- [Data for analysis]
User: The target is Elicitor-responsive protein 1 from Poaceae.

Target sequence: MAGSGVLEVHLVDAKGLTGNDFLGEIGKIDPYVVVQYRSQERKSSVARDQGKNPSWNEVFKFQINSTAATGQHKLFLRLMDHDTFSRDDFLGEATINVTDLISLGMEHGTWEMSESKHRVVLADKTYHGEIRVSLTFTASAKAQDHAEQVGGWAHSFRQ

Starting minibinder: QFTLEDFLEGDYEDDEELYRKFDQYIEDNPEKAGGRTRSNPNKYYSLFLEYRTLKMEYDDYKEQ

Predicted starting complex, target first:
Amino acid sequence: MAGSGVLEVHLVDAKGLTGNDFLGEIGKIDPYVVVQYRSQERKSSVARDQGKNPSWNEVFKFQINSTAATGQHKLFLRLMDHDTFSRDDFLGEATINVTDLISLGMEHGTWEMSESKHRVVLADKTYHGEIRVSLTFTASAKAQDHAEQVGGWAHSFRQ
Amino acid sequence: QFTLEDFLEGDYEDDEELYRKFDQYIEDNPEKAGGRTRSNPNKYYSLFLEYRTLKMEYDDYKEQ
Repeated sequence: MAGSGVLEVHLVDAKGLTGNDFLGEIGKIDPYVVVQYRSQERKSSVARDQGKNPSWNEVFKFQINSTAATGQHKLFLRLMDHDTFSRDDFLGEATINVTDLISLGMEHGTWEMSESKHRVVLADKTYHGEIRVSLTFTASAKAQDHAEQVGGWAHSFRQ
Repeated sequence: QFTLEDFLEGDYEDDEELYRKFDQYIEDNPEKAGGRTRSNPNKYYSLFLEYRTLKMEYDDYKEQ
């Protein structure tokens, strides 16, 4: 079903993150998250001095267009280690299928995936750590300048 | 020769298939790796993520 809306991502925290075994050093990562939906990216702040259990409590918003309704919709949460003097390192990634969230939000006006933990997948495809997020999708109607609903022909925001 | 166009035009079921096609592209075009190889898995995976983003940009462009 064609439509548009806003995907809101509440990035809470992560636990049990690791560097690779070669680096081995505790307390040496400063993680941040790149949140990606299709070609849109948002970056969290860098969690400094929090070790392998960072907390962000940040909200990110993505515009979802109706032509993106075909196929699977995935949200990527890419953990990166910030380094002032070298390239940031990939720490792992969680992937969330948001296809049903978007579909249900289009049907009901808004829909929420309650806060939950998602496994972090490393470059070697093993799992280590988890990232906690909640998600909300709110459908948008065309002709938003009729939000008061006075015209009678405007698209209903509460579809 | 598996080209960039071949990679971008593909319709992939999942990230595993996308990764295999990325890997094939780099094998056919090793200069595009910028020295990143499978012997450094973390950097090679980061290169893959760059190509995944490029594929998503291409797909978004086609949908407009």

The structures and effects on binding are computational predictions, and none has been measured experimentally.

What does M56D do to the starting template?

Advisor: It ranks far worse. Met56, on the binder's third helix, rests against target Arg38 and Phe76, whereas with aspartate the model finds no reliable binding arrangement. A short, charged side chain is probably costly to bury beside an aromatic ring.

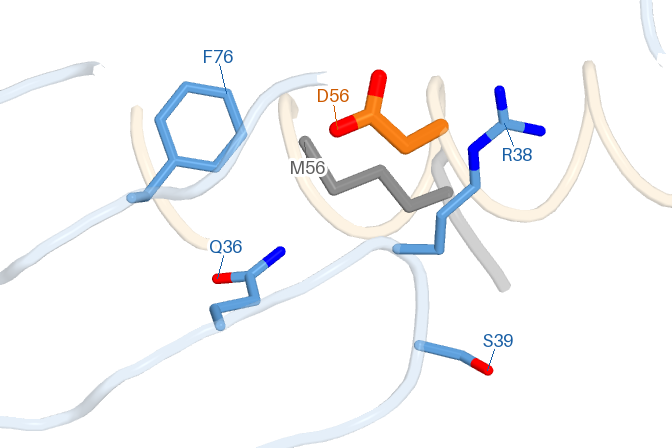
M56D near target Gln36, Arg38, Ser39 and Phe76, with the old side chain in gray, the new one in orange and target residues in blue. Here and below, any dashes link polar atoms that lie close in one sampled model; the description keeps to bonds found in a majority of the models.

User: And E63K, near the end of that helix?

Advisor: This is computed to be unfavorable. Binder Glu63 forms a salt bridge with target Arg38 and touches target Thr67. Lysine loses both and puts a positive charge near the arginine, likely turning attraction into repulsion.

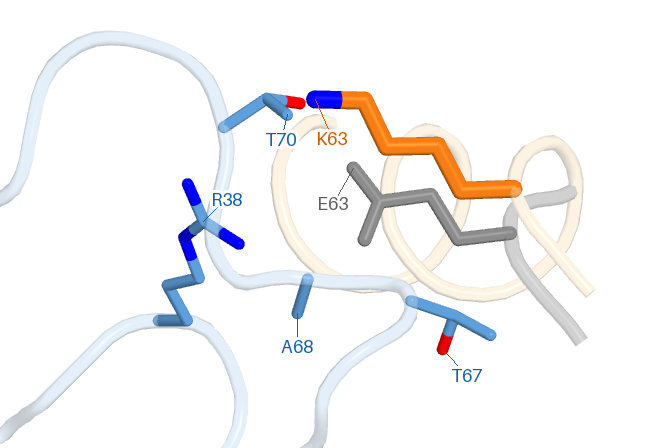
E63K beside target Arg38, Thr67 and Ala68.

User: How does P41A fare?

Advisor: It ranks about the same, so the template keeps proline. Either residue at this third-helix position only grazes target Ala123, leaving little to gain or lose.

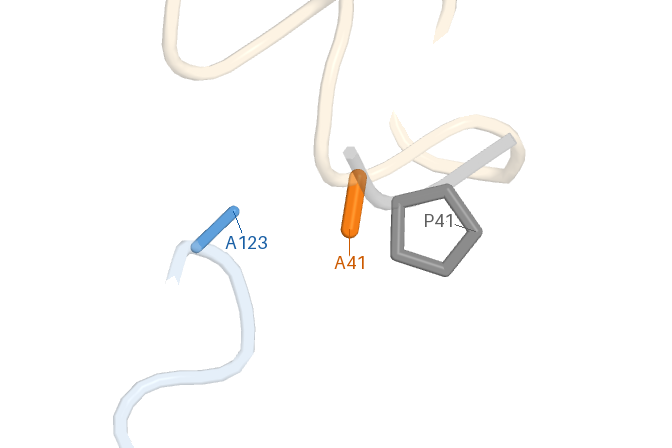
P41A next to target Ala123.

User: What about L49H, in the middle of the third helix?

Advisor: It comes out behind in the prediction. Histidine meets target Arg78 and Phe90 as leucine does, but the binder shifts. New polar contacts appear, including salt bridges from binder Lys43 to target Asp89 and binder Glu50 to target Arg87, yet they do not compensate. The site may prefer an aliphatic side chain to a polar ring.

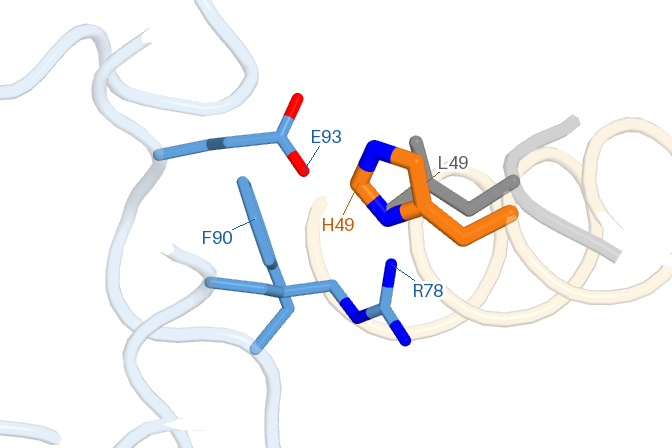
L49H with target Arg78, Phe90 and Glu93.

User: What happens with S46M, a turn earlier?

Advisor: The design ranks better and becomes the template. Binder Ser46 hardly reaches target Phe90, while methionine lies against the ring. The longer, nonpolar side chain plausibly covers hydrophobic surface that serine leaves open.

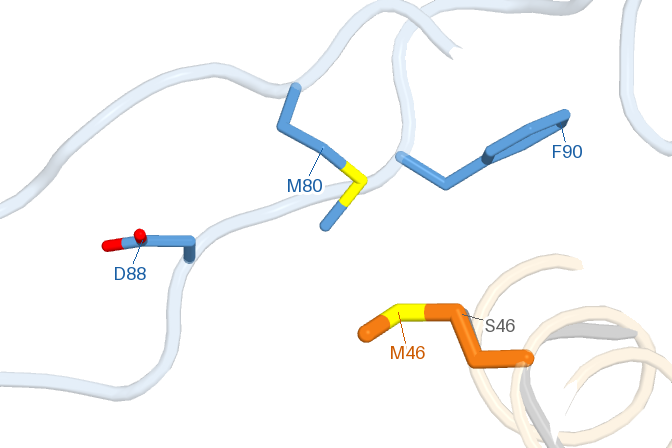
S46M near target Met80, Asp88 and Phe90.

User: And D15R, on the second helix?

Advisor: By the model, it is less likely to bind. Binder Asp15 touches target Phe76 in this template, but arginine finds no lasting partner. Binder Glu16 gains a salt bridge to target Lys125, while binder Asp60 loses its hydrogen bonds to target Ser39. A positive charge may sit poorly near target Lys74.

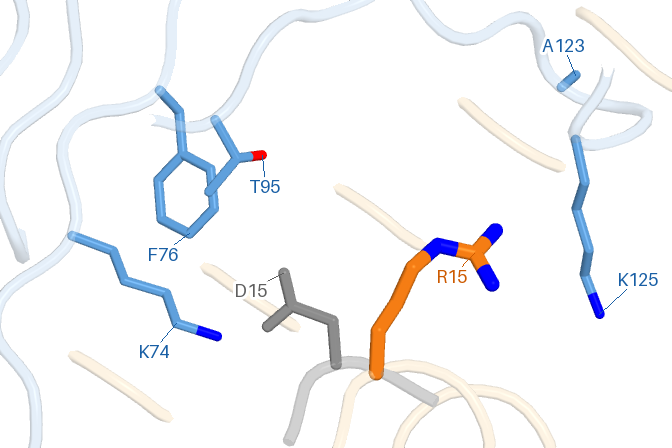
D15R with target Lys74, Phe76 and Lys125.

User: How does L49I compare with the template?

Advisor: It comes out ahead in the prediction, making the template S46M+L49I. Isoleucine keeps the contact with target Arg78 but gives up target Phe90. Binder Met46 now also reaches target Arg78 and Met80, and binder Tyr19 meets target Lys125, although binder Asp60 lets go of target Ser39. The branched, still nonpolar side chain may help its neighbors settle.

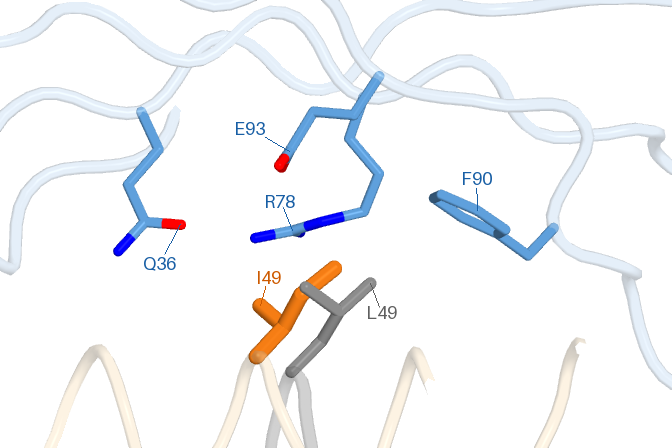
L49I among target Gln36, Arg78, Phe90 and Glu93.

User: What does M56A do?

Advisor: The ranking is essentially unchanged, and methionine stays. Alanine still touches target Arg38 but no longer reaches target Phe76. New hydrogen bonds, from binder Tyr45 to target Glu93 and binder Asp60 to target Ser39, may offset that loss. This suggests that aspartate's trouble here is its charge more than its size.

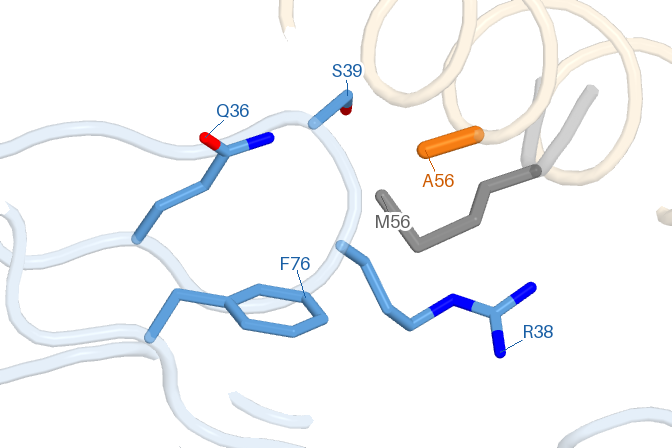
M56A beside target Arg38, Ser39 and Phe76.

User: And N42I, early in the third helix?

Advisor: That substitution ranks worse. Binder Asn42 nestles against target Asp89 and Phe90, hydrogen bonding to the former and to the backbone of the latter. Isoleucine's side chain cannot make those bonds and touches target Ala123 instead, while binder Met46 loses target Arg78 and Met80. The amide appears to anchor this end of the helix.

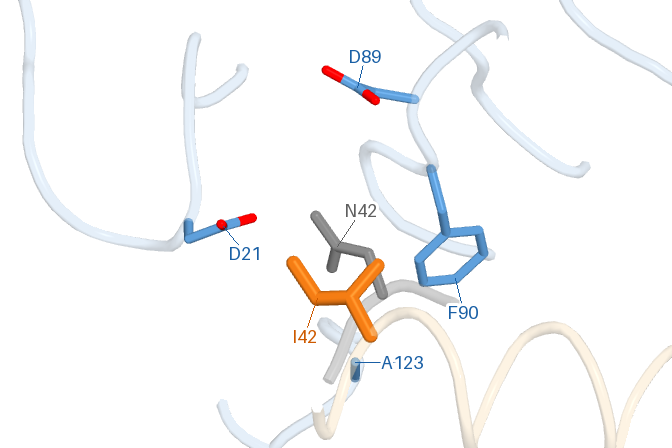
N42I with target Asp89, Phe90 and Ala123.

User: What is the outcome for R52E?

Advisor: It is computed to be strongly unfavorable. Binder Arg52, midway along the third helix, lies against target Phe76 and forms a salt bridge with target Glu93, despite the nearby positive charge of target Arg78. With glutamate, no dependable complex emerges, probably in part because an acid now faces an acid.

- [Problem to work on] How many lines in the data above contain the word "touches"? Reply with only that figure.

- [Output of the task] 4